Затем он изложил мне показания Петра Маньки, относящиеся к несколько более позднему периоду, когда уже организовывалась ППР, из СССР в Польшу прибыл Войцех Добрый и был направлен в Гурники с целью присоединения нашего «Союза» к вновь созданной партии. О Петре Маньке я писал много, ценил его за энергию, энтузиазм, организационные способности. Я знал, что он не любил Потурецкого и был очень честолюбив, но его показания удивили меня злыми нападками. Однако не будем опережать события. Меня спрашивали о довоенных контактах Потурецкого с членами КПП, но об этом я в самом деле ничего конкретного не знал, особенно о «Молоте», редакторе какого-то полулегального еженедельника, в котором до войны Потурецкий якобы публиковал свои работы.
— Не знаете.
— Может быть, вы наконец скажете, чего вы от меня хотите? — взорвался я. — Я имею право это знать.
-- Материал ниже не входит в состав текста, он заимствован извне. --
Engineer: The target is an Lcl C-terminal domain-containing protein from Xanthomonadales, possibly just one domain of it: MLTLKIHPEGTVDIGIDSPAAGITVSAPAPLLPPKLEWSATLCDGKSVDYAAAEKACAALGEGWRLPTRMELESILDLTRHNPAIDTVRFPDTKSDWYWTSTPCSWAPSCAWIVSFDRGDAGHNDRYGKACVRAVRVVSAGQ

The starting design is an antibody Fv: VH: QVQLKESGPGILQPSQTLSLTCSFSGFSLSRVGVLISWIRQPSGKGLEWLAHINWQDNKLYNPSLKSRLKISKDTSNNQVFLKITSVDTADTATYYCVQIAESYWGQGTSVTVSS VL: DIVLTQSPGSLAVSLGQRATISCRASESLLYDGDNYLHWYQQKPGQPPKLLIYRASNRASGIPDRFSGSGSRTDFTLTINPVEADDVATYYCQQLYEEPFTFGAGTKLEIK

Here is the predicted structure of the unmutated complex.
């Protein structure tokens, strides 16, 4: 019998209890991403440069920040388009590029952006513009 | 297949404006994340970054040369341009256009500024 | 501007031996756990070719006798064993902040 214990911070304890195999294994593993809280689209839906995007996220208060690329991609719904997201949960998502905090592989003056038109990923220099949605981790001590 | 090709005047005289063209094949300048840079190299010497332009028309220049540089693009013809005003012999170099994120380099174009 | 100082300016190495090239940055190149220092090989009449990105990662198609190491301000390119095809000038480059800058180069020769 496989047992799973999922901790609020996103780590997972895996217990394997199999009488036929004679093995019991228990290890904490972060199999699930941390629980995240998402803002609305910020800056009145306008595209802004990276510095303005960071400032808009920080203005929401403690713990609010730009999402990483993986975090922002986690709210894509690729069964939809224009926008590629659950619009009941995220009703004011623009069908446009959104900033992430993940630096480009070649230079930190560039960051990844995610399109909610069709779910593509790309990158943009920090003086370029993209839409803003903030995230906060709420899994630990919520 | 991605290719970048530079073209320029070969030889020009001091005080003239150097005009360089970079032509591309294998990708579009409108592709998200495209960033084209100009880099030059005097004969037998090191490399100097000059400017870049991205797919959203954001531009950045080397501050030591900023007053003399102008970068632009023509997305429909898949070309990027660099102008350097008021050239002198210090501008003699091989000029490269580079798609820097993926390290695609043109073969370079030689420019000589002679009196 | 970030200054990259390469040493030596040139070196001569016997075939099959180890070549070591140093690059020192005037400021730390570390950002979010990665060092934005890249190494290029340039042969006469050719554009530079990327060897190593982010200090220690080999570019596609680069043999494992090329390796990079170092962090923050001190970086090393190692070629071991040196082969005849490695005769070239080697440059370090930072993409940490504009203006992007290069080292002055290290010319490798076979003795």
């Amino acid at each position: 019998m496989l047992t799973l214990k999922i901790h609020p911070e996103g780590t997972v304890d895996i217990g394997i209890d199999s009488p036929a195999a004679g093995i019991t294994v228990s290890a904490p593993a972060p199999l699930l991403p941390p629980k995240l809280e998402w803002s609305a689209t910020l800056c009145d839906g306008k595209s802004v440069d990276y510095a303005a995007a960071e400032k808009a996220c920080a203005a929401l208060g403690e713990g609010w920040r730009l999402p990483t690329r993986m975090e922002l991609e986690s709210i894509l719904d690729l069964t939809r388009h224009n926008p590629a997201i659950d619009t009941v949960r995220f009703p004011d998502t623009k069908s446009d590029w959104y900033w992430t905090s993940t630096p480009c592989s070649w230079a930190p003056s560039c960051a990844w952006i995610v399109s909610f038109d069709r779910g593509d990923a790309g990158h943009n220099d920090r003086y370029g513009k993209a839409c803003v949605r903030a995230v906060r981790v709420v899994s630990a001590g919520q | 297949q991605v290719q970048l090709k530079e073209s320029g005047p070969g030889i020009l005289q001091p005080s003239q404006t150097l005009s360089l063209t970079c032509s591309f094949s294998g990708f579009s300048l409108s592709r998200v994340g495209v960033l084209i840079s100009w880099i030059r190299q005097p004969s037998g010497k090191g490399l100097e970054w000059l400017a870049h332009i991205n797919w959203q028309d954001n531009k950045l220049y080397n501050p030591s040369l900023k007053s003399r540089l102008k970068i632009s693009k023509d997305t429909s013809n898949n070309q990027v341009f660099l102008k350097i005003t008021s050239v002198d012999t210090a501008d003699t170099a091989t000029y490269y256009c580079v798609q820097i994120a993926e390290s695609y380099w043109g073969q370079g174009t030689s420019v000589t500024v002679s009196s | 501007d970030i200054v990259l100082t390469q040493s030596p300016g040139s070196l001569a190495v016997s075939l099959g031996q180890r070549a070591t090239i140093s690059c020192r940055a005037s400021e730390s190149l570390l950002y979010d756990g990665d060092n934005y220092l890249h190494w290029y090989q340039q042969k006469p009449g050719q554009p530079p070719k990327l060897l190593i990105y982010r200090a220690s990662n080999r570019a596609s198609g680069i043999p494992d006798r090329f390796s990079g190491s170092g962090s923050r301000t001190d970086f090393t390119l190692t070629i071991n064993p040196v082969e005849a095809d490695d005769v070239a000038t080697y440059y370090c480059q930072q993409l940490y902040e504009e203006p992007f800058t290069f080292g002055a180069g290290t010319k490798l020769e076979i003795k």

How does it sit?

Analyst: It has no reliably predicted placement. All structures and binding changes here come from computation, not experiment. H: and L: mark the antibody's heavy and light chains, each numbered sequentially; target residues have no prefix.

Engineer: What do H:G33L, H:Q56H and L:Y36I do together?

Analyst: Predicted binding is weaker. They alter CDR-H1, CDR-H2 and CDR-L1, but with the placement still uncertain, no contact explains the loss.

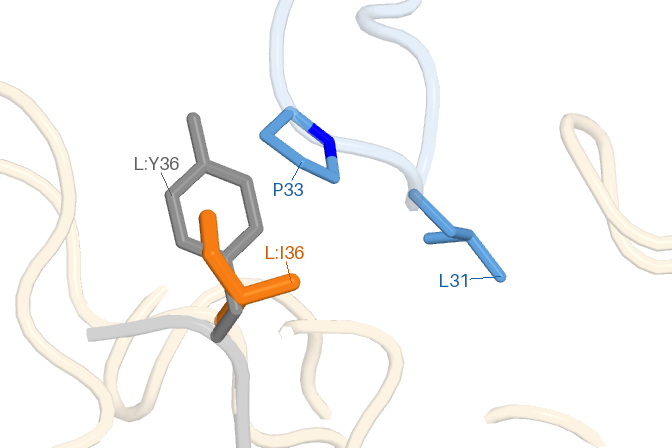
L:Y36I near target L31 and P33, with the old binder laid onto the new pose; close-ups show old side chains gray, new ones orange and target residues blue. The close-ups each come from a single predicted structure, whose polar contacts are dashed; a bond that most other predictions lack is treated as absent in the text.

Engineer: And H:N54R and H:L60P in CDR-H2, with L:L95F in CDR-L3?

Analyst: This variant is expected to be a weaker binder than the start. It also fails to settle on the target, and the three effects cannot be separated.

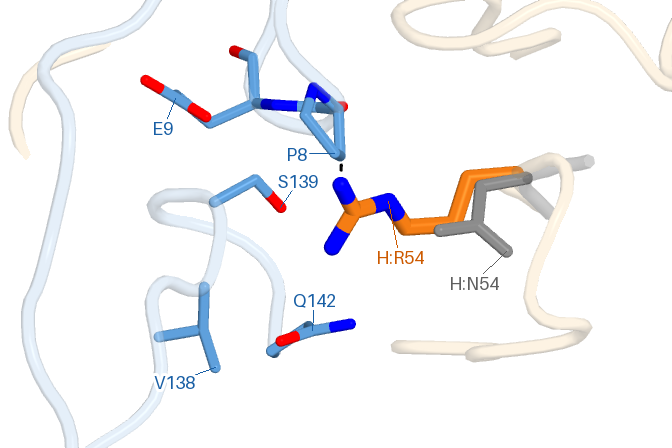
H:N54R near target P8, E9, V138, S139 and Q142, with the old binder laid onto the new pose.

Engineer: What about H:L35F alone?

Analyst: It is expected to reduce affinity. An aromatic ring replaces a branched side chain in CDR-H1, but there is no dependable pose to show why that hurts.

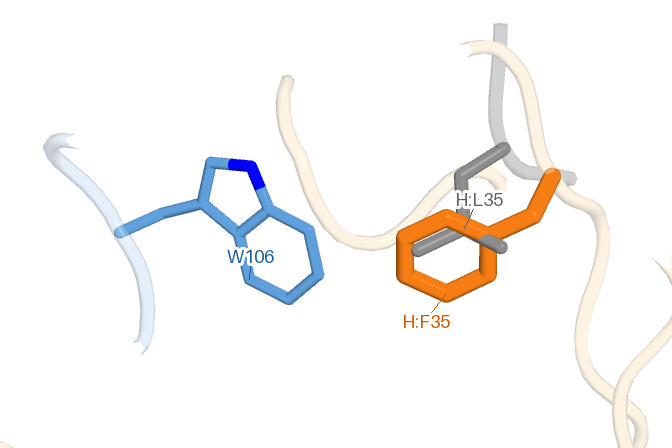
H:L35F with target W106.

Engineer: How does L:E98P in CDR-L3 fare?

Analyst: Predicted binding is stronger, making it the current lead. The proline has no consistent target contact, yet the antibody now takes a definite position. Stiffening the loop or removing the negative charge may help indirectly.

— Имеете право. Мы просто расследуем, что от вашей заговорщической организации осталось на сегодняшний день. Ясно? Логично? Есть у нас такое право? Ведь не все же погибли, а вообще, кто сказал, что тот, кто погиб, был прав, действовал правильно, оставил после себя только прекрасные строки политического завещания? Ну, а получилось так, что часть вашего актива уцелела, даже люди из руководства. Добрый, Манька, вы, Земба. Кстати о Зембе. Откуда он у вас взялся?
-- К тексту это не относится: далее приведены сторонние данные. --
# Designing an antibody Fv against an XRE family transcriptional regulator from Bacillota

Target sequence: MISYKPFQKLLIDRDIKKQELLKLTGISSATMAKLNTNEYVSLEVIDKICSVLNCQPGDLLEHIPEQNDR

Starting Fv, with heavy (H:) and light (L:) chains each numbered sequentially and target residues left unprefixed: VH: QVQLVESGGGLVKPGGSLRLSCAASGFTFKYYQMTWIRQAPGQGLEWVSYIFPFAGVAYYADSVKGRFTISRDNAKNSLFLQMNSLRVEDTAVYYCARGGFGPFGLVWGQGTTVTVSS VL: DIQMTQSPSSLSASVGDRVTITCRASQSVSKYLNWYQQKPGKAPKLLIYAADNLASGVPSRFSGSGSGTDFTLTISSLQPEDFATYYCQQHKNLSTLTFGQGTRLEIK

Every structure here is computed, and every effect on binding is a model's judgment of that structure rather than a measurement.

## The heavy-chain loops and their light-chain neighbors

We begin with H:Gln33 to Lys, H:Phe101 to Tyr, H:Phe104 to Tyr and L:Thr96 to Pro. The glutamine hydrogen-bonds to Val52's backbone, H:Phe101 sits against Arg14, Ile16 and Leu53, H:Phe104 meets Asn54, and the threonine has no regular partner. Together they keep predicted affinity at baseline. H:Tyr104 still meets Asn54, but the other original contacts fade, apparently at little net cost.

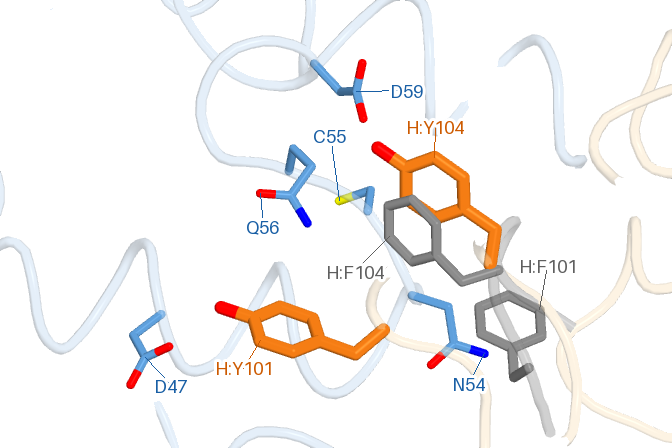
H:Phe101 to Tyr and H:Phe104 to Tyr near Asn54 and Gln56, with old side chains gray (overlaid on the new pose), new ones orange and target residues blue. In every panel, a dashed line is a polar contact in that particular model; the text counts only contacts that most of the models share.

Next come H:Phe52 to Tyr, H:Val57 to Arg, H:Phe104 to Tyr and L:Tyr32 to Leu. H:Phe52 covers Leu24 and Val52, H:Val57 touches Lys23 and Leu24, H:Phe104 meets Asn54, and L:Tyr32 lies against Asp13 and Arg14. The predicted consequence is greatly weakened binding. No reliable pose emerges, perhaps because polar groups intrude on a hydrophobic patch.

— Точно не помню. Кажется, его отец сидел при Пилсудском в Березе,[12] а он был родственником Ванды Потурецкой, работал в левых студенческих организациях и там, вероятно, ближе познакомился с Вацеком,
— А вы, учитель, извините за прямоту, откуда взялись в организации Потурецкого? До войны вы не занимались политикой. Только потому, что были его коллегой, учителем? Это не для протокола, мне просто интересно, как было с вами. Впрочем, если не хотите, можете не отвечать.
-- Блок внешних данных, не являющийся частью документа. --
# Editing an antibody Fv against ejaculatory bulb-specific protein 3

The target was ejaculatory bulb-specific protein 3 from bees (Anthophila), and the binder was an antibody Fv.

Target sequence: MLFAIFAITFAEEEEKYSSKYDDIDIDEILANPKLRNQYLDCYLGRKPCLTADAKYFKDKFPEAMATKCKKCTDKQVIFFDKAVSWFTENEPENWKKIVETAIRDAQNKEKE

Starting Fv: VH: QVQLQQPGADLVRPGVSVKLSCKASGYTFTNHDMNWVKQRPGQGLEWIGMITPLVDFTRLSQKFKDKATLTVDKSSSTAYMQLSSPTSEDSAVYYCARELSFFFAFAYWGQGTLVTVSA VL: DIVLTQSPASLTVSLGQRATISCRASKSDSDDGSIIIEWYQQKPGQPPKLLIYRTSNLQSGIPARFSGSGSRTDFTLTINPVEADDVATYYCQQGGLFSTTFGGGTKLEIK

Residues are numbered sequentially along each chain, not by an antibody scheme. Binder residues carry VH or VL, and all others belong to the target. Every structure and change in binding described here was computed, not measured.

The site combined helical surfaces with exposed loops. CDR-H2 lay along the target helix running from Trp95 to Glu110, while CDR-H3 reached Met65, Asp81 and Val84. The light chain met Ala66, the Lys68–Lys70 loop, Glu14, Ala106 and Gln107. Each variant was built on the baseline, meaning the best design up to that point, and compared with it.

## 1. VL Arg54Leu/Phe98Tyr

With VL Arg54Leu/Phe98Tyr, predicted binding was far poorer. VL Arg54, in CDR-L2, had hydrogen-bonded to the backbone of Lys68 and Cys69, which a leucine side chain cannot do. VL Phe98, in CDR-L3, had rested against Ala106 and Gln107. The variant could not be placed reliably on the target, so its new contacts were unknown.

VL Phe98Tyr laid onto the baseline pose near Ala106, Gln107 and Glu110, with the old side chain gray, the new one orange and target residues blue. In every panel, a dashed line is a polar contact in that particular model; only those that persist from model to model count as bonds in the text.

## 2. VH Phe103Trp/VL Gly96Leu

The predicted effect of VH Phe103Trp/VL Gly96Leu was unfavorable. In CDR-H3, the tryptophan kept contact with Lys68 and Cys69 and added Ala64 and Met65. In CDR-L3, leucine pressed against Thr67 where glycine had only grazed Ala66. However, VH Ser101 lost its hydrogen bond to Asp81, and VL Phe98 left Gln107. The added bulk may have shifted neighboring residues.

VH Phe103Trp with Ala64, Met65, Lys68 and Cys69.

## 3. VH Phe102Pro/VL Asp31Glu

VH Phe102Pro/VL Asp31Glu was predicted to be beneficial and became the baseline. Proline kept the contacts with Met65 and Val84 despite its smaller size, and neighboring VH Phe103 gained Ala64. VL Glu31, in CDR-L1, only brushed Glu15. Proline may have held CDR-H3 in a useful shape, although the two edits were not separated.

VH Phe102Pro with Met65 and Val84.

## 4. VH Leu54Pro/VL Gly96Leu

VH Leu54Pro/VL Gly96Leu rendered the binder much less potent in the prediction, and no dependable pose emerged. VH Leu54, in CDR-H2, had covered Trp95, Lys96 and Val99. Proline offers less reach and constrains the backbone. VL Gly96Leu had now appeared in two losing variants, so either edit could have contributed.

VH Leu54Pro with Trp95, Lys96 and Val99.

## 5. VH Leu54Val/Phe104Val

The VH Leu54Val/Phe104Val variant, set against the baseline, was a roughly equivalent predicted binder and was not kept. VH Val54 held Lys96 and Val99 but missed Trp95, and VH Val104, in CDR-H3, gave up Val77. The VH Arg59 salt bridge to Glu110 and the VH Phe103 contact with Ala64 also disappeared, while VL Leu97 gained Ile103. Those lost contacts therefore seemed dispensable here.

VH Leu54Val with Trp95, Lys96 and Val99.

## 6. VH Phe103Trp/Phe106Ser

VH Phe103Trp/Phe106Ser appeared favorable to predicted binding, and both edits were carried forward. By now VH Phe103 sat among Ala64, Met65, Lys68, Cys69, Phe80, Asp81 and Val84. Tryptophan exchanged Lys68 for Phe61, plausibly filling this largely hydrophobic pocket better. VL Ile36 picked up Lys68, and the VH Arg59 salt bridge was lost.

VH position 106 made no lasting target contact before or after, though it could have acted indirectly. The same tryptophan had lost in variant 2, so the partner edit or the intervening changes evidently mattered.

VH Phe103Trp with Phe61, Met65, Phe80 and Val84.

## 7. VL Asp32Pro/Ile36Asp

Я воспользовался этим правом и не ответил. И сегодня не дал бы ответа исчерпывающего, объективного.
Поляки, находящиеся в эмиграции, которые с сентября 1939 года в Польше не были, никогда этого не поймут. Одни считают, что все коммунистическое движение в период оккупации было результатом деятельности неуловимых московских агентов, другие — что его вообще не было, будто все, что о нем пишется в Польше, — это мистификация. Я написал эту книгу именно для того, чтобы облегчить польской эмиграции понимание того, чем была Польская рабочая партия, как говорится, в человеческих сердцах. В первой части книги я писал об общей морально-политической обстановке после сентябрьского поражения, о всеобщем разочаровании буржуазным правительством, которому вменялось в вину поражение. Тогда в стране действительно была предреволюционная обстановка, когда все отдают себе отчет в том, что было плохо, но еще не знают, как изменить это к лучшему, и каждый, кто предлагал более или менее связную концепцию будущего, получал признание, ибо люди хотели не только верить, но и знать, что возможна борьба за лучшее будущее и что лучшее будущее достижимо. В начале оккупации и я обстоятельно это аргументировал, хотя отправной точкой еще не считал гитлеризм, его политику в отношении поляков, террор, отчаяние голодных и угнетенных, тогда это еще не было явным, а если и бывали случаи, когда маска спадала с лица оккупанта, обнажая череп и скрещенные кости, то они еще не носили массового характера. Но Потурецкий знал, что германский фашизм должен стать независимо от взглядов поляков их убийцей, он знал, что фашизм стремится к покорению всей Европы, со всеми известными нам последствиями. Таким образом, отправной точкой явилось поражение Польши, которое для всех мыслящих было прежде всего моральным шоком; отсюда и возникали все наши программы по переустройству довоенного государства. Но Потурецкий с самого начала, как я уже говорил, принимал во внимание и еще одну отправную точку — будущее, и верил, что оно принадлежит европейскому пролетариату и Красной Армии.